What to produce: In the entries below, which lines run from the one containing "A105Q, with the" to the one containing "Binder R103, in"? Copy exactly those lines, ends included, and no others.

Source records:

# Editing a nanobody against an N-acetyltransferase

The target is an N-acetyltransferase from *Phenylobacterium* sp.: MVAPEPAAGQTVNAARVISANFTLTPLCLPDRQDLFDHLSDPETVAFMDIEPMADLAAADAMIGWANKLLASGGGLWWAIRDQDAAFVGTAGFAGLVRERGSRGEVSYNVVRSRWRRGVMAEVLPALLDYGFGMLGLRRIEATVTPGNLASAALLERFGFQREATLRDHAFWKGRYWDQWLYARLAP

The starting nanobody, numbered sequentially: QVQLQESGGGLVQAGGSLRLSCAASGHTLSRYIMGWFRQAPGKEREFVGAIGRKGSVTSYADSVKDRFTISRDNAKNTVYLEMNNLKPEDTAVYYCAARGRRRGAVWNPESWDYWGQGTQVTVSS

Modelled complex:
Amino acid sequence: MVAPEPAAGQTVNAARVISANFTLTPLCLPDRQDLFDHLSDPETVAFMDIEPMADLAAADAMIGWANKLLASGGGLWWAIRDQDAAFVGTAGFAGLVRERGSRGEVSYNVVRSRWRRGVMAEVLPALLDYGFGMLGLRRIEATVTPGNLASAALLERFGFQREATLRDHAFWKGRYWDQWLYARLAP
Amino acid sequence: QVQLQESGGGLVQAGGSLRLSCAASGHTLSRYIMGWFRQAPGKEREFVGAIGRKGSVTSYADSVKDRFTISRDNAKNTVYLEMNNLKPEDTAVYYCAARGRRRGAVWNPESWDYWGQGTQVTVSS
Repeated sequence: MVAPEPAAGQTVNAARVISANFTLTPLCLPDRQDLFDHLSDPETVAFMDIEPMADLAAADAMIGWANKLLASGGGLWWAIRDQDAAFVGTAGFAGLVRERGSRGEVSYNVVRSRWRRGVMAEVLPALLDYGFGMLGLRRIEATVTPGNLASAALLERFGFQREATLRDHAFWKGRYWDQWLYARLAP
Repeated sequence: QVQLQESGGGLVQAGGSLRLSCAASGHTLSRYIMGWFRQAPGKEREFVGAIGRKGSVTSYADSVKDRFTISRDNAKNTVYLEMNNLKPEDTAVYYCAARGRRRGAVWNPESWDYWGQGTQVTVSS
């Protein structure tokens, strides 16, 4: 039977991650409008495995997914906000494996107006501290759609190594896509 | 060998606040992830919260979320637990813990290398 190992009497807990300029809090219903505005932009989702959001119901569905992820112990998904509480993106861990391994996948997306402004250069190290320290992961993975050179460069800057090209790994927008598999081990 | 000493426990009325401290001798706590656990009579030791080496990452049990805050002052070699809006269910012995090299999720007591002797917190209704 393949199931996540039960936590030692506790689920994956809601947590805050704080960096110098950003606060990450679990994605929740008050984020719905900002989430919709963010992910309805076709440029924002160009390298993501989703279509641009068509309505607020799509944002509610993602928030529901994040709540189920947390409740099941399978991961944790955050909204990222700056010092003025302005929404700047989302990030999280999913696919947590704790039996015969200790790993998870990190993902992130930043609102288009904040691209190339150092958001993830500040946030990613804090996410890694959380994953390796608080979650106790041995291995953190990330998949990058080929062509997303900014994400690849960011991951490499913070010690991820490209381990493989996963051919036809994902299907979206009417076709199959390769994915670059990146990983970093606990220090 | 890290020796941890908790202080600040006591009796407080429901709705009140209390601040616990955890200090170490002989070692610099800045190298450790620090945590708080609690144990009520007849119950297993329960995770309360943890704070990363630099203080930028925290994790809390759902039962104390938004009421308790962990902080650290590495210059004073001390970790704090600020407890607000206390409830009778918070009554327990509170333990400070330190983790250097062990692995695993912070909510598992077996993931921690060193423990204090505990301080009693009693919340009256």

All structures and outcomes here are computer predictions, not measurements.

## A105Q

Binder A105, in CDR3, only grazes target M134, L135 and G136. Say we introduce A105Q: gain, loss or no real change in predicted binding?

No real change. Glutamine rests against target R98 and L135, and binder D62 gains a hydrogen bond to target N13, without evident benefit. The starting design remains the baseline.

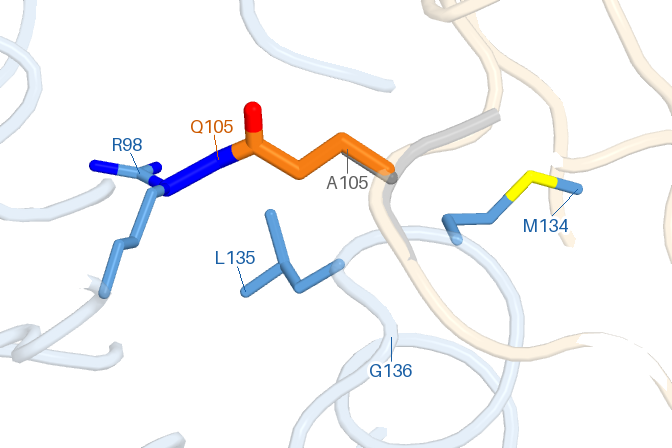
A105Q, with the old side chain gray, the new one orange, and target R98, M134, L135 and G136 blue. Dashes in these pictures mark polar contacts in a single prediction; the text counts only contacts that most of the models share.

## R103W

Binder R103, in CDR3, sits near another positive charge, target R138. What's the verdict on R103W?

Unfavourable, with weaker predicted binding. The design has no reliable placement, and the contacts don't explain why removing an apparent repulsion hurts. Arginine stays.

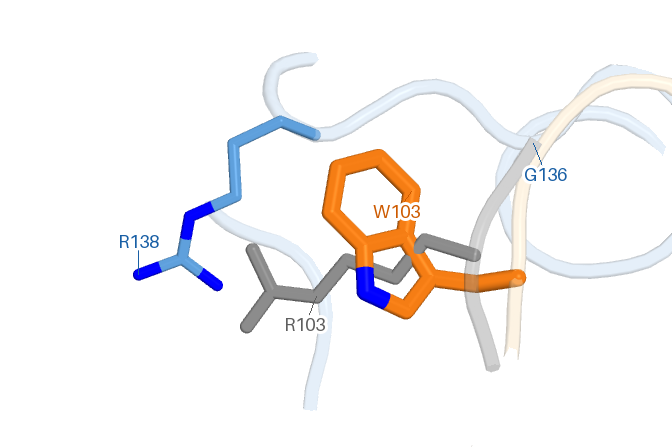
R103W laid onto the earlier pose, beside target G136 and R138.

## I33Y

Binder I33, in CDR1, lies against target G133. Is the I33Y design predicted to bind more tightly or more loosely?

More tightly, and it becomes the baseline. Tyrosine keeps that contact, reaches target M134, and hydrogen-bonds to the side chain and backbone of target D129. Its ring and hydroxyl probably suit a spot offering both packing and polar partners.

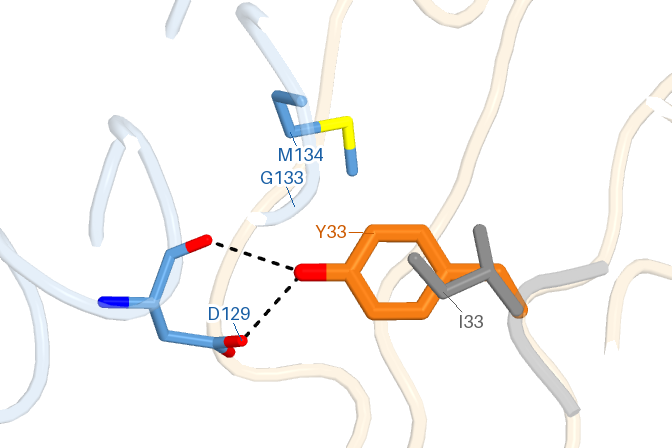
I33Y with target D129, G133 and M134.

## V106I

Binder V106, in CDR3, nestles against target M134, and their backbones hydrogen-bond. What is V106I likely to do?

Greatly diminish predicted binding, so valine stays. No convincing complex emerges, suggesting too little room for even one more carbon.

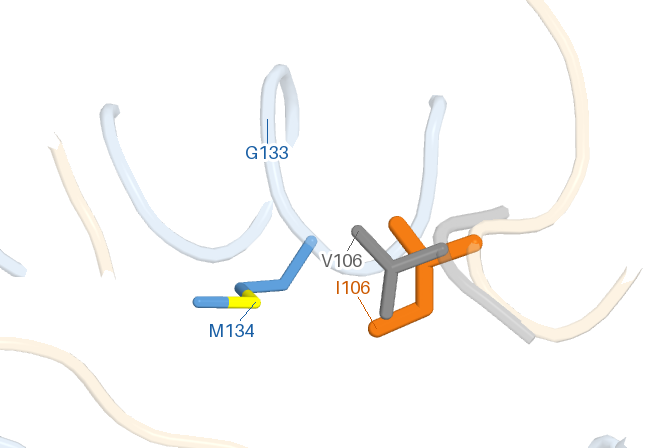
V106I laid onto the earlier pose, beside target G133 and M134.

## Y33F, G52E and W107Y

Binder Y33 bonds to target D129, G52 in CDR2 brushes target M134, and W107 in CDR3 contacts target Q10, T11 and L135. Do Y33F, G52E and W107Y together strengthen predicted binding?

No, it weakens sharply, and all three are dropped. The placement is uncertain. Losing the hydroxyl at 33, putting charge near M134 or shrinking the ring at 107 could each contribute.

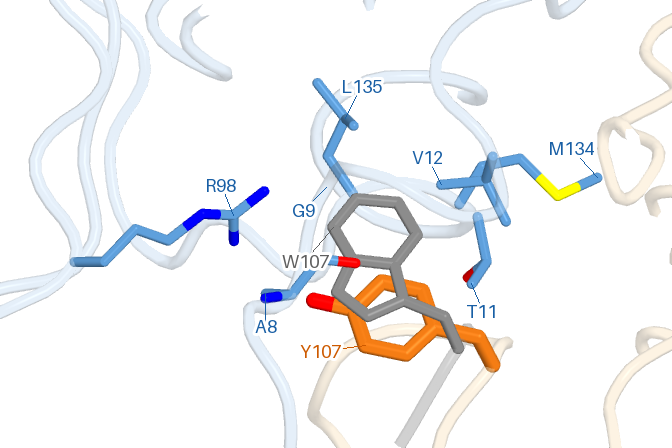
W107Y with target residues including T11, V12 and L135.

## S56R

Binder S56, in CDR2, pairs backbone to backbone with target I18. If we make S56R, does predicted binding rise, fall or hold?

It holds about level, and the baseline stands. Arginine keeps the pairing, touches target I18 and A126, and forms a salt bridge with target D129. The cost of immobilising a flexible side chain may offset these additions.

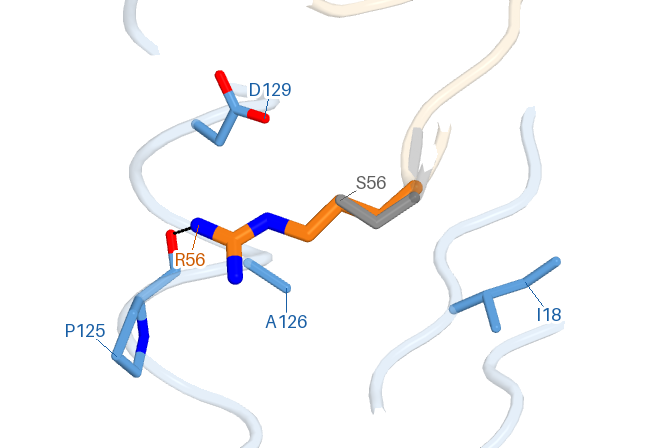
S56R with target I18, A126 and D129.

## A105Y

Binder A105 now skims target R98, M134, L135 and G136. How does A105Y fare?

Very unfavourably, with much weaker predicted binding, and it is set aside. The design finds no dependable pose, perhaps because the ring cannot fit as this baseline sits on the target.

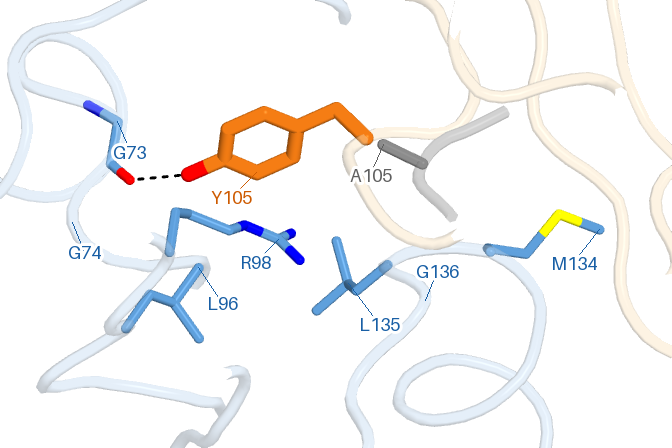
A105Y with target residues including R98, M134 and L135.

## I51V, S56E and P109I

Result for this task:
A105Q, with the old side chain gray, the new one orange, and target R98, M134, L135 and G136 blue. Dashes in these pictures mark polar contacts in a single prediction; the text counts only contacts that most of the models share.

## R103W

Binder R103, in CDR3, sits near another positive charge, target R138. What's the verdict on R103W?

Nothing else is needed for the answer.